_BRIEF_:
Only the lines from the one with "Prediction: Yes, much" to the end of the listing below should be set down, exactly as written and without any pictures.

_RECORDS SUPPLIED_:
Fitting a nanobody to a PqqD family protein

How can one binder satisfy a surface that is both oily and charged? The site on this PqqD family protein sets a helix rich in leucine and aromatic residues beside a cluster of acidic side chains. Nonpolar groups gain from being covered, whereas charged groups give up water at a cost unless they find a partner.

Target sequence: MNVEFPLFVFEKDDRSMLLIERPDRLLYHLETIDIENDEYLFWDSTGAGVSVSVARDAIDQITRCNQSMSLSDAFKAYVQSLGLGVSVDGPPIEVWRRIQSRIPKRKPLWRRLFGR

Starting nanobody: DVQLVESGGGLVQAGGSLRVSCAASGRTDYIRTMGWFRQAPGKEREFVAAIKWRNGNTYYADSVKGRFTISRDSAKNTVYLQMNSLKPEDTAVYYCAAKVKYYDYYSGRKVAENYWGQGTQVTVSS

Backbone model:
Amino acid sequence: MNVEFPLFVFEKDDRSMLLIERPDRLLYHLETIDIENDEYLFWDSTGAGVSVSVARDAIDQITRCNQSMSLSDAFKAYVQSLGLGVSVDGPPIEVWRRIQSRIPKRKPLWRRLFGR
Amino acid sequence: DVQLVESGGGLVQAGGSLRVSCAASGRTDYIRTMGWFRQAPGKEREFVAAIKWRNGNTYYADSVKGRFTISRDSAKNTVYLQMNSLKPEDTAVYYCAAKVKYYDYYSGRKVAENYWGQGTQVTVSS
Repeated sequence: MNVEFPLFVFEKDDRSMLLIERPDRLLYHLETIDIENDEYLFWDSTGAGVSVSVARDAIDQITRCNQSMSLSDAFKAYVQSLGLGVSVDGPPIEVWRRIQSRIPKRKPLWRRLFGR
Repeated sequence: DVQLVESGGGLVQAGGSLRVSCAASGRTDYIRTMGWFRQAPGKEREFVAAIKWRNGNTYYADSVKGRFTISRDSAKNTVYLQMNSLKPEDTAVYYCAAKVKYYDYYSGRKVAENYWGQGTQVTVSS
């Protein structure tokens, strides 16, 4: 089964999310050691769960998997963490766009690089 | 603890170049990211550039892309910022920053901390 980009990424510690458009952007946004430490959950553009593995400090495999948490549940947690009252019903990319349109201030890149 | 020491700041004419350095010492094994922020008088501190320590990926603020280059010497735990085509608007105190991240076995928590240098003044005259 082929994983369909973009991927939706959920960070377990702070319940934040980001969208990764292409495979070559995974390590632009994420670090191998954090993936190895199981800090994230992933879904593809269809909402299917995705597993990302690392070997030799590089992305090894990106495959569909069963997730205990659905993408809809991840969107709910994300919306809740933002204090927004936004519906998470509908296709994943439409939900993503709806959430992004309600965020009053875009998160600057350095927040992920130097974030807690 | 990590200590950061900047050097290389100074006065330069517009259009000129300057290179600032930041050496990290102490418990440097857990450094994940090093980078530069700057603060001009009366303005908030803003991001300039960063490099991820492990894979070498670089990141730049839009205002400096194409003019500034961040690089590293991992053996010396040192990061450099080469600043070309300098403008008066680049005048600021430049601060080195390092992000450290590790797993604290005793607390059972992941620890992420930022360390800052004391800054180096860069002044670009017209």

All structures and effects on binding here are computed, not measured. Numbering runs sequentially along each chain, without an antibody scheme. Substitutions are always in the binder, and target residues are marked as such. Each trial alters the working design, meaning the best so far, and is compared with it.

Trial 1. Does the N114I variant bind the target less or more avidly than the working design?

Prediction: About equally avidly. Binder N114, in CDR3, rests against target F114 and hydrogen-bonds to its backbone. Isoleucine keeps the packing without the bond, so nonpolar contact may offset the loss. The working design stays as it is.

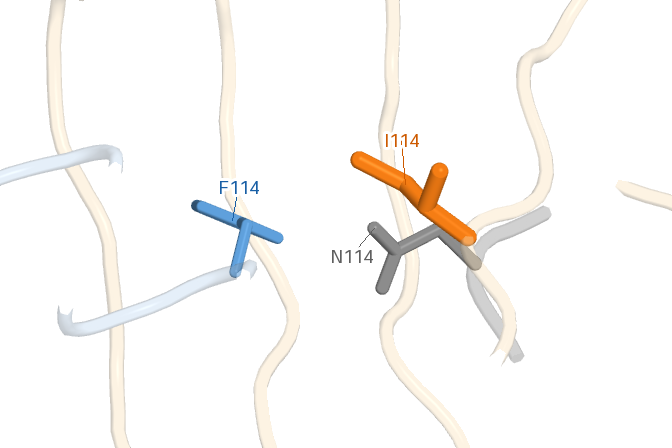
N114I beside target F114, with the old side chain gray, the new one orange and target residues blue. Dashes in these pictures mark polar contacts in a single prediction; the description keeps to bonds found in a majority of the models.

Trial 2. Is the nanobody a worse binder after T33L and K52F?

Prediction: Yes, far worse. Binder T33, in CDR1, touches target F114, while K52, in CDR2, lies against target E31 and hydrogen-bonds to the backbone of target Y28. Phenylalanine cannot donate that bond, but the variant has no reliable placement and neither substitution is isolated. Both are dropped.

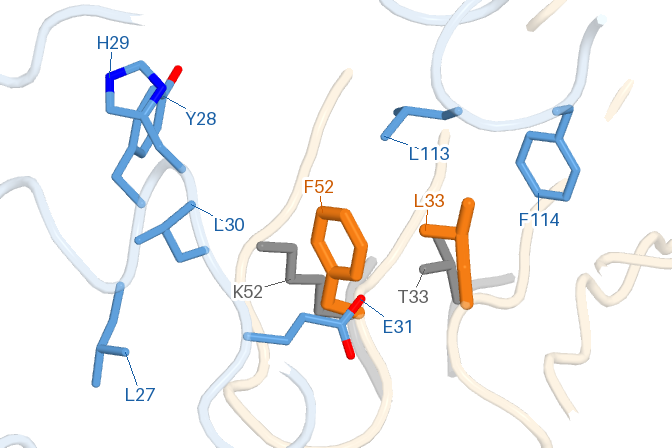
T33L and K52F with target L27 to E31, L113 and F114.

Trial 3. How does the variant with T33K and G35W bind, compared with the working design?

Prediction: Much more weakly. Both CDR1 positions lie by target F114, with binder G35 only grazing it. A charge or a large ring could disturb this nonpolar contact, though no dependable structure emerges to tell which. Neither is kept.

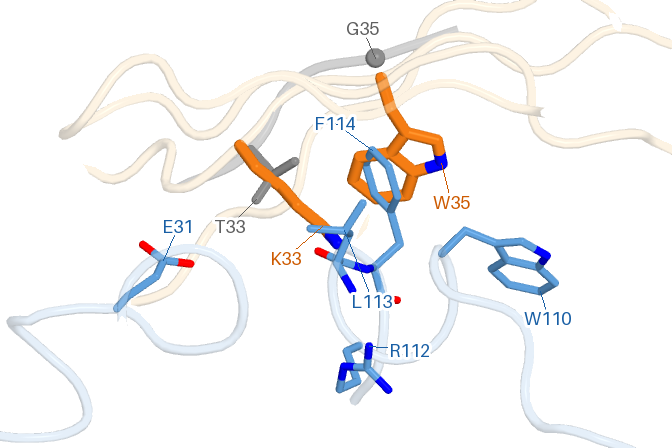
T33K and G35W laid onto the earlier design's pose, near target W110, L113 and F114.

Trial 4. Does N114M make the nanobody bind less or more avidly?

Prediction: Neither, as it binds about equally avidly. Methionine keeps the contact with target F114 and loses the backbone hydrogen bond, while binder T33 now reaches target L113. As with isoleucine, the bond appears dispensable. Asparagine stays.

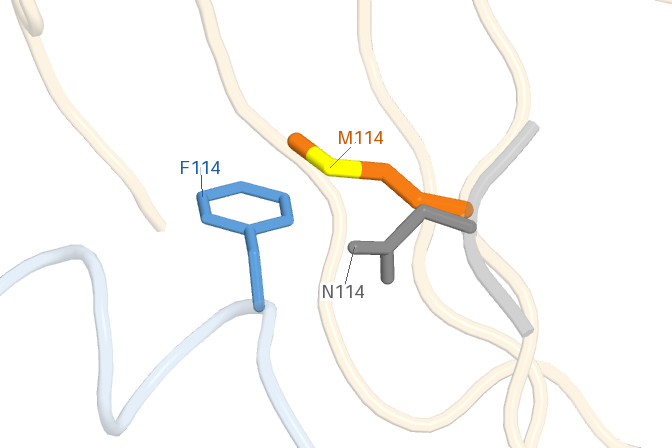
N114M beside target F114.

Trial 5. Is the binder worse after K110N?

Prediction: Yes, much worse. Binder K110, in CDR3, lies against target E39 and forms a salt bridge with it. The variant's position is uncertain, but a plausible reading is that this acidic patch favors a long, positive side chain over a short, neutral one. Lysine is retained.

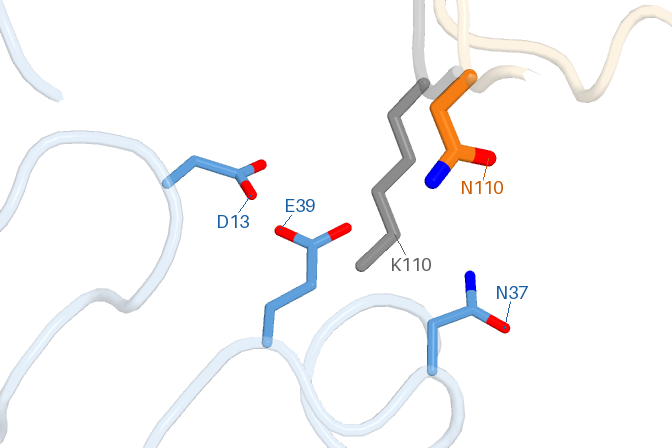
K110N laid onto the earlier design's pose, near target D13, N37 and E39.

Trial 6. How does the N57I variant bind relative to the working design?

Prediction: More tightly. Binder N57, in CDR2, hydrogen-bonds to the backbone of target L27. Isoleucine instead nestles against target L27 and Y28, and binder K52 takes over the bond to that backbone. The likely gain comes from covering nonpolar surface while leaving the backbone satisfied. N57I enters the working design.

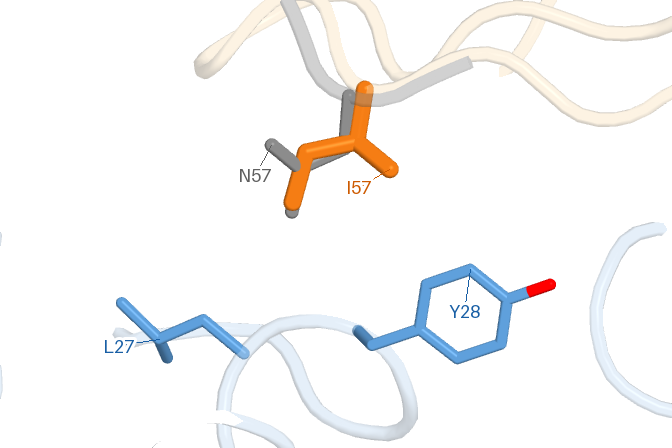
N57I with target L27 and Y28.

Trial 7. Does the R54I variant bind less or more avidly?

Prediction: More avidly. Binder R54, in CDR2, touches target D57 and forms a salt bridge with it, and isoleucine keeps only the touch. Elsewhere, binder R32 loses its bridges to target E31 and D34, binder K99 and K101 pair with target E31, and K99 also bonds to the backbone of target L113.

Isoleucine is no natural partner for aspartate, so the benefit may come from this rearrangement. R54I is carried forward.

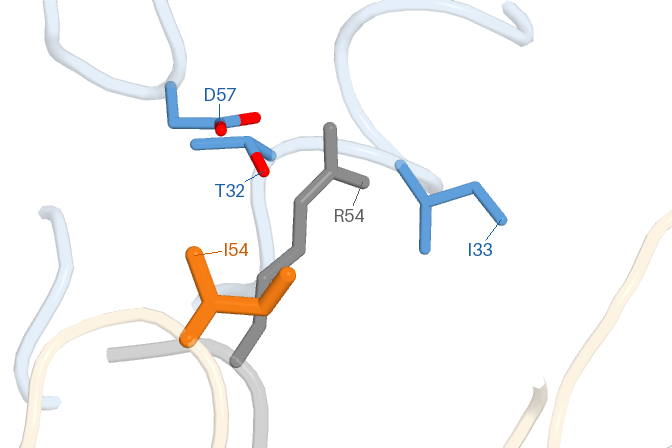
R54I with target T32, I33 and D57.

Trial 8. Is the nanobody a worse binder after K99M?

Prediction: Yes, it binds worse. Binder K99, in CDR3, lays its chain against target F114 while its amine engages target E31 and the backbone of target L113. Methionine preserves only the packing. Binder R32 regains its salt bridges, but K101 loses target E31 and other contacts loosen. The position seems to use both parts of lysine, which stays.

_SOLUTION TO THE PROBLEM_:
Prediction: Yes, much worse. Binder K110, in CDR3, lies against target E39 and forms a salt bridge with it. The variant's position is uncertain, but a plausible reading is that this acidic patch favors a long, positive side chain over a short, neutral one. Lysine is retained.

K110N laid onto the earlier design's pose, near target D13, N37 and E39.

Trial 6. How does the N57I variant bind relative to the working design?

Prediction: More tightly. Binder N57, in CDR2, hydrogen-bonds to the backbone of target L27. Isoleucine instead nestles against target L27 and Y28, and binder K52 takes over the bond to that backbone. The likely gain comes from covering nonpolar surface while leaving the backbone satisfied. N57I enters the working design.

N57I with target L27 and Y28.

Trial 7. Does the R54I variant bind less or more avidly?

Prediction: More avidly. Binder R54, in CDR2, touches target D57 and forms a salt bridge with it, and isoleucine keeps only the touch. Elsewhere, binder R32 loses its bridges to target E31 and D34, binder K99 and K101 pair with target E31, and K99 also bonds to the backbone of target L113.

Isoleucine is no natural partner for aspartate, so the benefit may come from this rearrangement. R54I is carried forward.

R54I with target T32, I33 and D57.

Trial 8. Is the nanobody a worse binder after K99M?

Prediction: Yes, it binds worse. Binder K99, in CDR3, lays its chain against target F114 while its amine engages target E31 and the backbone of target L113. Methionine preserves only the packing. Binder R32 regains its salt bridges, but K101 loses target E31 and other contacts loosen. The position seems to use both parts of lysine, which stays.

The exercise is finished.